STUDY MATERIAL:

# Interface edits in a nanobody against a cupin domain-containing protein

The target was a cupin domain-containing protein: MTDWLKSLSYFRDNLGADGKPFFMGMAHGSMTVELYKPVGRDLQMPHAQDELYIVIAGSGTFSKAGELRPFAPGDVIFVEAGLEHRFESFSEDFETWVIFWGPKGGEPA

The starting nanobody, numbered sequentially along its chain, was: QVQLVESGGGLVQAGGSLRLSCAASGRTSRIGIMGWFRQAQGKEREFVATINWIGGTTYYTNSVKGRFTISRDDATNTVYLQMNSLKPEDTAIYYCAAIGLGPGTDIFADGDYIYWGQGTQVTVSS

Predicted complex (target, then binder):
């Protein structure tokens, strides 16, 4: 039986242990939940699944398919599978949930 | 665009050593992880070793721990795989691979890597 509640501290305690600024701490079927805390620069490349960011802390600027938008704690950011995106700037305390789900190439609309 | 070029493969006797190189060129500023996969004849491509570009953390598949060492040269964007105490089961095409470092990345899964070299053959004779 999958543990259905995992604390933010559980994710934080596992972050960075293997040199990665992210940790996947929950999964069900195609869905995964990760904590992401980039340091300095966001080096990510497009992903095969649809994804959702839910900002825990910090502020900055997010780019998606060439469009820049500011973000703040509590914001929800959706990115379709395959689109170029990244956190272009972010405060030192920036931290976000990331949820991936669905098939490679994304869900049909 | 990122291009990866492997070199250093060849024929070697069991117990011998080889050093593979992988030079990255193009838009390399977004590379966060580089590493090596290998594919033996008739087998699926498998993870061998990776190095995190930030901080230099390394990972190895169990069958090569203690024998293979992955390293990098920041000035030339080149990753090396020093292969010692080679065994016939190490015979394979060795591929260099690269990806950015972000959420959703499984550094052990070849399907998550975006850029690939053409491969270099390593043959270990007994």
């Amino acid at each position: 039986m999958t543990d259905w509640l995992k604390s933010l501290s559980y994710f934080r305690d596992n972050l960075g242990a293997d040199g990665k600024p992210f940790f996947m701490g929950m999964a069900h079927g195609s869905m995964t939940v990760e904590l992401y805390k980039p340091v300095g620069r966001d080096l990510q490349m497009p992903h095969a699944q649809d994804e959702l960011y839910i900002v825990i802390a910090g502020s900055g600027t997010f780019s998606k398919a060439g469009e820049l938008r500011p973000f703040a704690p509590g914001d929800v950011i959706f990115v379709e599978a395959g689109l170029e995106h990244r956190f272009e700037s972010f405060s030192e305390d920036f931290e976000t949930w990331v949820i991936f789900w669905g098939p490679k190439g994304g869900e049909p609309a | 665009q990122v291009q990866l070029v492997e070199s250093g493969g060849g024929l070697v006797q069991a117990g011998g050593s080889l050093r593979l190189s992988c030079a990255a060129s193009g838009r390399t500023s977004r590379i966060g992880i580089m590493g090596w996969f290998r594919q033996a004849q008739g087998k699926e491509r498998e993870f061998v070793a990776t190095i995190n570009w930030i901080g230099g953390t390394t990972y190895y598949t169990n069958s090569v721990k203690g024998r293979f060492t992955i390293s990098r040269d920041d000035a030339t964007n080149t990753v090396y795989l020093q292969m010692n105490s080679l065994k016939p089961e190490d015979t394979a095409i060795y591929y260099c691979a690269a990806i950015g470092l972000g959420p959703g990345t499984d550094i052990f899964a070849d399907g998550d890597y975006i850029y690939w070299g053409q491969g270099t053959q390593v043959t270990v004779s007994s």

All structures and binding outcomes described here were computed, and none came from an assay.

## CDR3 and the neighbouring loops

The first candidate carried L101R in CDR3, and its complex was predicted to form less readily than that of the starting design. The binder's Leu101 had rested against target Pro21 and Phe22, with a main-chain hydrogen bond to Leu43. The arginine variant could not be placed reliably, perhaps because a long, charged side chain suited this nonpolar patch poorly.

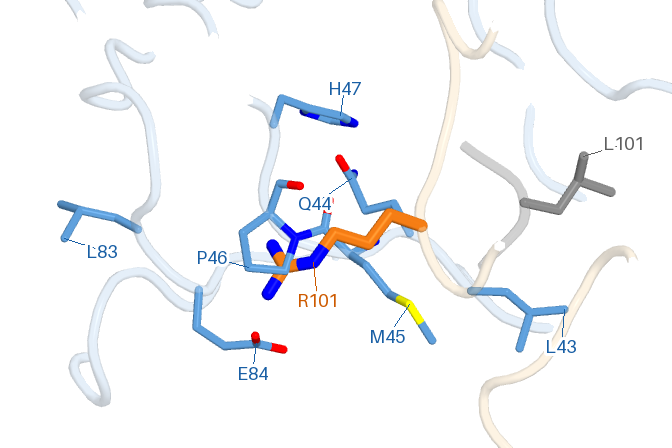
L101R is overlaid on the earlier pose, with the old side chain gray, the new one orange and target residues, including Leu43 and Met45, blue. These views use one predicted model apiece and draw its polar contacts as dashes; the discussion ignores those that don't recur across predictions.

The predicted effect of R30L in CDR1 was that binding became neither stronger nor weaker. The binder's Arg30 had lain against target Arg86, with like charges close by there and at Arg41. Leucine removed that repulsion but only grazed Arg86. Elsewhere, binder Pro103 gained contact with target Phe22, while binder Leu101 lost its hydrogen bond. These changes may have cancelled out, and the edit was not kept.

EXERCISE REQUIREMENTS: Report all lines in the listing above that contain the word "domain".

COMPLETED EXERCISE:
# Interface edits in a nanobody against a cupin domain-containing protein
The target was a cupin domain-containing protein: MTDWLKSLSYFRDNLGADGKPFFMGMAHGSMTVELYKPVGRDLQMPHAQDELYIVIAGSGTFSKAGELRPFAPGDVIFVEAGLEHRFESFSEDFETWVIFWGPKGGEPA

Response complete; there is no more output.